The ‘banana’ hadn’t been fruit at all but a slice of cake with pink icing on it. It was one of the other residents’ birthday, and the entire ward got to celebrate it with her. Not that she understood any more than her mom did, but it was nice of the staff to make sure every milestone was celebrated. She would be ever so thankful to the Ericksons for what they’d given her in the way of a job and a place to live where her mom was safe.

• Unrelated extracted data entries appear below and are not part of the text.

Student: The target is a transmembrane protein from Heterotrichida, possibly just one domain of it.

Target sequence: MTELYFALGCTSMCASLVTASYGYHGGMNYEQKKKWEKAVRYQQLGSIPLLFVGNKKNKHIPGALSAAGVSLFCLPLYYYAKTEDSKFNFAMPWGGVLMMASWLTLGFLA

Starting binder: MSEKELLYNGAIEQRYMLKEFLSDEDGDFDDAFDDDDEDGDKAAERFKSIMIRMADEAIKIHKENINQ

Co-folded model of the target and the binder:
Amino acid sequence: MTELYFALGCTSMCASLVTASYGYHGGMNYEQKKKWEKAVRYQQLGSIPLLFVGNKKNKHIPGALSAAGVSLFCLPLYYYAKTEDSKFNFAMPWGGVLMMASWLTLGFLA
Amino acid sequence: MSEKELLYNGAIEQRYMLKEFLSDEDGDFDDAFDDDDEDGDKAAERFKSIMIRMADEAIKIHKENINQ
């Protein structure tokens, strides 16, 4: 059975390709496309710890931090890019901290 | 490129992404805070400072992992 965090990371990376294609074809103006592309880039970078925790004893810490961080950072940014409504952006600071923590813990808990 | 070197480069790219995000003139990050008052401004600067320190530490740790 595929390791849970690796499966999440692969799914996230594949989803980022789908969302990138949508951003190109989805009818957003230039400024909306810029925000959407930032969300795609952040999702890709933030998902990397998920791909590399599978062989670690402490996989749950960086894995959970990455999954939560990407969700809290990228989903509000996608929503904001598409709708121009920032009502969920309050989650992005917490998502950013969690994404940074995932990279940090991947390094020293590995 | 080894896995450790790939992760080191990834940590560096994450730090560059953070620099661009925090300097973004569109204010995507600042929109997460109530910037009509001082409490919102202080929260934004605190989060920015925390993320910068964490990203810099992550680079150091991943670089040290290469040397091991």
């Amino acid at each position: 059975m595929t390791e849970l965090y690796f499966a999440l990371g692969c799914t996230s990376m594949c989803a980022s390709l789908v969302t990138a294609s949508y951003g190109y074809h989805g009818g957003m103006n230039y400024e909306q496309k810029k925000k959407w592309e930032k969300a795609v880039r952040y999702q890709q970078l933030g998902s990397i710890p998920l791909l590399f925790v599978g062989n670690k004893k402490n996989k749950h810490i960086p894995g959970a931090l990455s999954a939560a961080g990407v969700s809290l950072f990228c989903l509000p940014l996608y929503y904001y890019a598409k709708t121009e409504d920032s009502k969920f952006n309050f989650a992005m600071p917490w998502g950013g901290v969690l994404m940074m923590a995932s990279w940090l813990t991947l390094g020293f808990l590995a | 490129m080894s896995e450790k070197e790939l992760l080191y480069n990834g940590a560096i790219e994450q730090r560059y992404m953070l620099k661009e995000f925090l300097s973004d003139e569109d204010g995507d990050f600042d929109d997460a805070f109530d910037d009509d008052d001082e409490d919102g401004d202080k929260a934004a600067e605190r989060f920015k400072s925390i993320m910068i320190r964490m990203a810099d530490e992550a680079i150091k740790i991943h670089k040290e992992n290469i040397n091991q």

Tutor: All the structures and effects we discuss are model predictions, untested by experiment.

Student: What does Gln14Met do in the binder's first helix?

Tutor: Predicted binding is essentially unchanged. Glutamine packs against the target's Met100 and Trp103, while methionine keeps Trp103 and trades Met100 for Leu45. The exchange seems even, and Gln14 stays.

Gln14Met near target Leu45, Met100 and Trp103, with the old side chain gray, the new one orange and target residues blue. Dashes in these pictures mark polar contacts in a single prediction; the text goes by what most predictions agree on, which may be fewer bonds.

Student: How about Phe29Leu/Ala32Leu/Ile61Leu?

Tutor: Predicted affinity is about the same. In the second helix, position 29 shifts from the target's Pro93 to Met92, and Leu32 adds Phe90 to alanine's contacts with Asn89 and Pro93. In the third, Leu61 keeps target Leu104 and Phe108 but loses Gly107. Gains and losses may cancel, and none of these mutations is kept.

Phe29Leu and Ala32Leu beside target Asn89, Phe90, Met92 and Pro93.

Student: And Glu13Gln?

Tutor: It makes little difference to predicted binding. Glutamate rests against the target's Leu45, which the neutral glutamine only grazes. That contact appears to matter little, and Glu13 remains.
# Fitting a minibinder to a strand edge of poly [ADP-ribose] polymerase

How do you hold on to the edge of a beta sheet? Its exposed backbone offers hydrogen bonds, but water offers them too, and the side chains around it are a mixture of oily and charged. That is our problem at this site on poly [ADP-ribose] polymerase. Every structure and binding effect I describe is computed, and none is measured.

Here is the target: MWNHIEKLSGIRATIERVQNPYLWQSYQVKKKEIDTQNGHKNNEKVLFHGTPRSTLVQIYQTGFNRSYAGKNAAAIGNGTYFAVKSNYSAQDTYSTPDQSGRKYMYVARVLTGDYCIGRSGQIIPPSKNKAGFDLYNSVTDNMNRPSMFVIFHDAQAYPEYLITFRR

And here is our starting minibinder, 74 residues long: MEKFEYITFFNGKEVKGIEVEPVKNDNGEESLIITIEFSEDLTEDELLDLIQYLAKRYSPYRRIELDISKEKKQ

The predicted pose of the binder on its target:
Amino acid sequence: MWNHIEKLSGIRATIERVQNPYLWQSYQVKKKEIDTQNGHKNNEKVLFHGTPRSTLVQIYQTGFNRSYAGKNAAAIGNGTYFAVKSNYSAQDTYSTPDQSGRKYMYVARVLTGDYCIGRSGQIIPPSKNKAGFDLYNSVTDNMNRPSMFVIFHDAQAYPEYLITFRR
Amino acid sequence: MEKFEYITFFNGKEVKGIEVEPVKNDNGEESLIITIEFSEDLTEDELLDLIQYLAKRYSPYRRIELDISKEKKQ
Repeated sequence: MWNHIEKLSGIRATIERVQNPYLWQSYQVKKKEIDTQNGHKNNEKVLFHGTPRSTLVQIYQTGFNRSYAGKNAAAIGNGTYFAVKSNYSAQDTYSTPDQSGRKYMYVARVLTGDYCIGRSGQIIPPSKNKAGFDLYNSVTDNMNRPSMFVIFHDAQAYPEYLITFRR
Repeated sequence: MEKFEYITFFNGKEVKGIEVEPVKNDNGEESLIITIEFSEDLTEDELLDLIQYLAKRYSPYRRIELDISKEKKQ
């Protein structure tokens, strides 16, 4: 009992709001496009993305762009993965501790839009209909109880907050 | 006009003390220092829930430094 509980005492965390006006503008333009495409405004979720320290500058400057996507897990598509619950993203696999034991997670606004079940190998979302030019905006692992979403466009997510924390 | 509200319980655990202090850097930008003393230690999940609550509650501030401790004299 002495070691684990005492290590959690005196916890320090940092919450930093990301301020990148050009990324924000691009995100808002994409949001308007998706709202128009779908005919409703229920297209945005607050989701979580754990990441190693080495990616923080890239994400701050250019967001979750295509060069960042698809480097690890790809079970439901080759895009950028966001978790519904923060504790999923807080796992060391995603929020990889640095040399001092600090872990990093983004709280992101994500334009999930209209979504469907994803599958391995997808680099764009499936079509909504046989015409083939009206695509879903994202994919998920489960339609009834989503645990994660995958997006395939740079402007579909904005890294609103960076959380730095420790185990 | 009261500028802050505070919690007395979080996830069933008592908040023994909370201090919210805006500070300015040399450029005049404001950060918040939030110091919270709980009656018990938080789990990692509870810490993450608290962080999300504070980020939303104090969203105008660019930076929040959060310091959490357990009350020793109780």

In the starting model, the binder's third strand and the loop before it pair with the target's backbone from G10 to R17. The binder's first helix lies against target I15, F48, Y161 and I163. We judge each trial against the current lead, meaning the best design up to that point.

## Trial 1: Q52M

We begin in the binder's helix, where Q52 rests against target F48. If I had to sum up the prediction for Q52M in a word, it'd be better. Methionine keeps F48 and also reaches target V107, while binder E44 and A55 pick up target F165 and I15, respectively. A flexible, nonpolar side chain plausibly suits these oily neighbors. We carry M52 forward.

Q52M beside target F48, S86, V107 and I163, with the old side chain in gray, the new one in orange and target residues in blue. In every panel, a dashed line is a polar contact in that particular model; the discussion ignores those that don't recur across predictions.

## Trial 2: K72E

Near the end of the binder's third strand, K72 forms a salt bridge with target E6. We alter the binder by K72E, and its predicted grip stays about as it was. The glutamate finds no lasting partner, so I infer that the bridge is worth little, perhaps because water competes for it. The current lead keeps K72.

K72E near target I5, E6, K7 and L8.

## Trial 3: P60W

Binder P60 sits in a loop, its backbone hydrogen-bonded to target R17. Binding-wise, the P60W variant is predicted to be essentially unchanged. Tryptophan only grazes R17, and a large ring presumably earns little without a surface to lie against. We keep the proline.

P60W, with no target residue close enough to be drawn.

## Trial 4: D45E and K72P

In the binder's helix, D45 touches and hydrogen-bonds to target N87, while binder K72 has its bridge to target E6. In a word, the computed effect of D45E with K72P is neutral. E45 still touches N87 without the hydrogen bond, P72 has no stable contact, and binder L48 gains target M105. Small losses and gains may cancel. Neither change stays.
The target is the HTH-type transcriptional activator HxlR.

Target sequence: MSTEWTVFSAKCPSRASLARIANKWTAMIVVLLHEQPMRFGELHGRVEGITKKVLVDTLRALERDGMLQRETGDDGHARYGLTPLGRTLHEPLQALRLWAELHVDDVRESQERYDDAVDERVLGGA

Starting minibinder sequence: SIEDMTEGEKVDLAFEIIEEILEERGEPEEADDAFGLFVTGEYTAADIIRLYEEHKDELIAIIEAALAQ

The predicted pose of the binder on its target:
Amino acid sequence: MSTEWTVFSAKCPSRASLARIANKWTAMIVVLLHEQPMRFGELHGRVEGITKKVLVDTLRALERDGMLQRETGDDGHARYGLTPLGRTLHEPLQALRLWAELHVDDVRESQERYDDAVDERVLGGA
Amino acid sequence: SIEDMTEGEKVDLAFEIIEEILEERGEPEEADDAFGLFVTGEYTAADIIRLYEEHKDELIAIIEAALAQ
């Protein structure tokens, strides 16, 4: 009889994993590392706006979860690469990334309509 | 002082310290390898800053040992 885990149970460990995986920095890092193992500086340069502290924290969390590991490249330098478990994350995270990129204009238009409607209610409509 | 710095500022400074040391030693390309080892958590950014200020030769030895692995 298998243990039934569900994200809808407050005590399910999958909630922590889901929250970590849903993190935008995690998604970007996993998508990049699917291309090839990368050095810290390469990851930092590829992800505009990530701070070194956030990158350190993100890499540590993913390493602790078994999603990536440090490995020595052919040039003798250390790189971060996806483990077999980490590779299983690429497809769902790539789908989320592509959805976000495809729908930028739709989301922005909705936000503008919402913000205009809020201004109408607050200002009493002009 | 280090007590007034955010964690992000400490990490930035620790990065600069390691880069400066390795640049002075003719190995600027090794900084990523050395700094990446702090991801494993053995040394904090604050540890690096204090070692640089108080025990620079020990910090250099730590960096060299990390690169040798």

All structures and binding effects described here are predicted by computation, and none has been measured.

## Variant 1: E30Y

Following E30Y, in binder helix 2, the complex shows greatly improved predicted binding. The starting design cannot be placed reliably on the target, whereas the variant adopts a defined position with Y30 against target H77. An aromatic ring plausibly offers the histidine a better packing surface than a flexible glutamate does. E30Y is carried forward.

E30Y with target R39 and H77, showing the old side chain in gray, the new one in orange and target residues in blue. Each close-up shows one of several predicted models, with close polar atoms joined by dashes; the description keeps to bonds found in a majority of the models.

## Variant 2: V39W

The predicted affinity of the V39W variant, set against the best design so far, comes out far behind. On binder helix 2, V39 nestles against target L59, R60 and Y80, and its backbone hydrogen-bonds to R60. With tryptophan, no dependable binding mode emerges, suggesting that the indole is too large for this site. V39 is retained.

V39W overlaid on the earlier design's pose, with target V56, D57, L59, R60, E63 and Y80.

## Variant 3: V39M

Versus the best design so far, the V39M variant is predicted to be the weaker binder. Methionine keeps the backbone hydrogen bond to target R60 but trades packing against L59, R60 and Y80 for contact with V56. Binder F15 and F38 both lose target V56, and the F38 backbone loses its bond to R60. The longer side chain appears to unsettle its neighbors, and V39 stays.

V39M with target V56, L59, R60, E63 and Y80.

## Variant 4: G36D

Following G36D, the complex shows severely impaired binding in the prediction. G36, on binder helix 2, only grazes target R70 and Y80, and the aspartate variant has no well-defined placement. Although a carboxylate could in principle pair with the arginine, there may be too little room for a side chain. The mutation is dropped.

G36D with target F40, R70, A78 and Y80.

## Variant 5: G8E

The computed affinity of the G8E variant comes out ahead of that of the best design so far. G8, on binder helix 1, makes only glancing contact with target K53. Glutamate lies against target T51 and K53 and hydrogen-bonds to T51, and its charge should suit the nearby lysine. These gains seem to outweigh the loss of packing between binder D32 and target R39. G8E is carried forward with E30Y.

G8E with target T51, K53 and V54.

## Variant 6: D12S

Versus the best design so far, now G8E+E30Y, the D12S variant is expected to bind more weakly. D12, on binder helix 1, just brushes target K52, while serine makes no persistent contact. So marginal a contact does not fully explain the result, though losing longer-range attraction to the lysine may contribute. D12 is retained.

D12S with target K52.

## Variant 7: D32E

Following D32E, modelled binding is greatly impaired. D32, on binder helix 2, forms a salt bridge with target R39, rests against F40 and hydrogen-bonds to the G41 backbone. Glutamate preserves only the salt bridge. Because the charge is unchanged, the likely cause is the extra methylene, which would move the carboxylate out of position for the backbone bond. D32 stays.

She’d met the Ericksons when she’d been a grocery store clerk. She’d been ringing out people when one of the men came through her line. Getting him to purchase a winning scratch-off card was easy, and it had come back on her, too. Five grand. And since he’d not needed the money, he’d made sure that she had it. The money was stashed away in an account that her family couldn’t get to right now, and she was banking every penny she could while working for them, too.

“When are we leaving here? I need to get home and watch my shows.” There was no way that she’d be able to keep her mom safe if she were to leave here, so Carrie changed the subject. Asking her about the dog that came around all the time. “He’s so sweet, Carrie. Like he knows that he’s loved or something. I want to get me a dog for home. When are we going home today? I need to watch my shows, you know.”

“They’ve been on already, Mom. You and I watched them together.” She hated lying to her, but it was easier than telling her that she didn’t watch daytime television and that they’d been in the lounge when someone else had them on. “I have to be going soon, Mom. Want me to take you back to the rec center?”

“I want to go home. Damn it, why can’t I go home?” She told her that Allen was looking for her. “Oh. He’ll hurt me bad, won’t he? They all hurt me bad, Carrie. Why would they hurt their poor old mother like that?”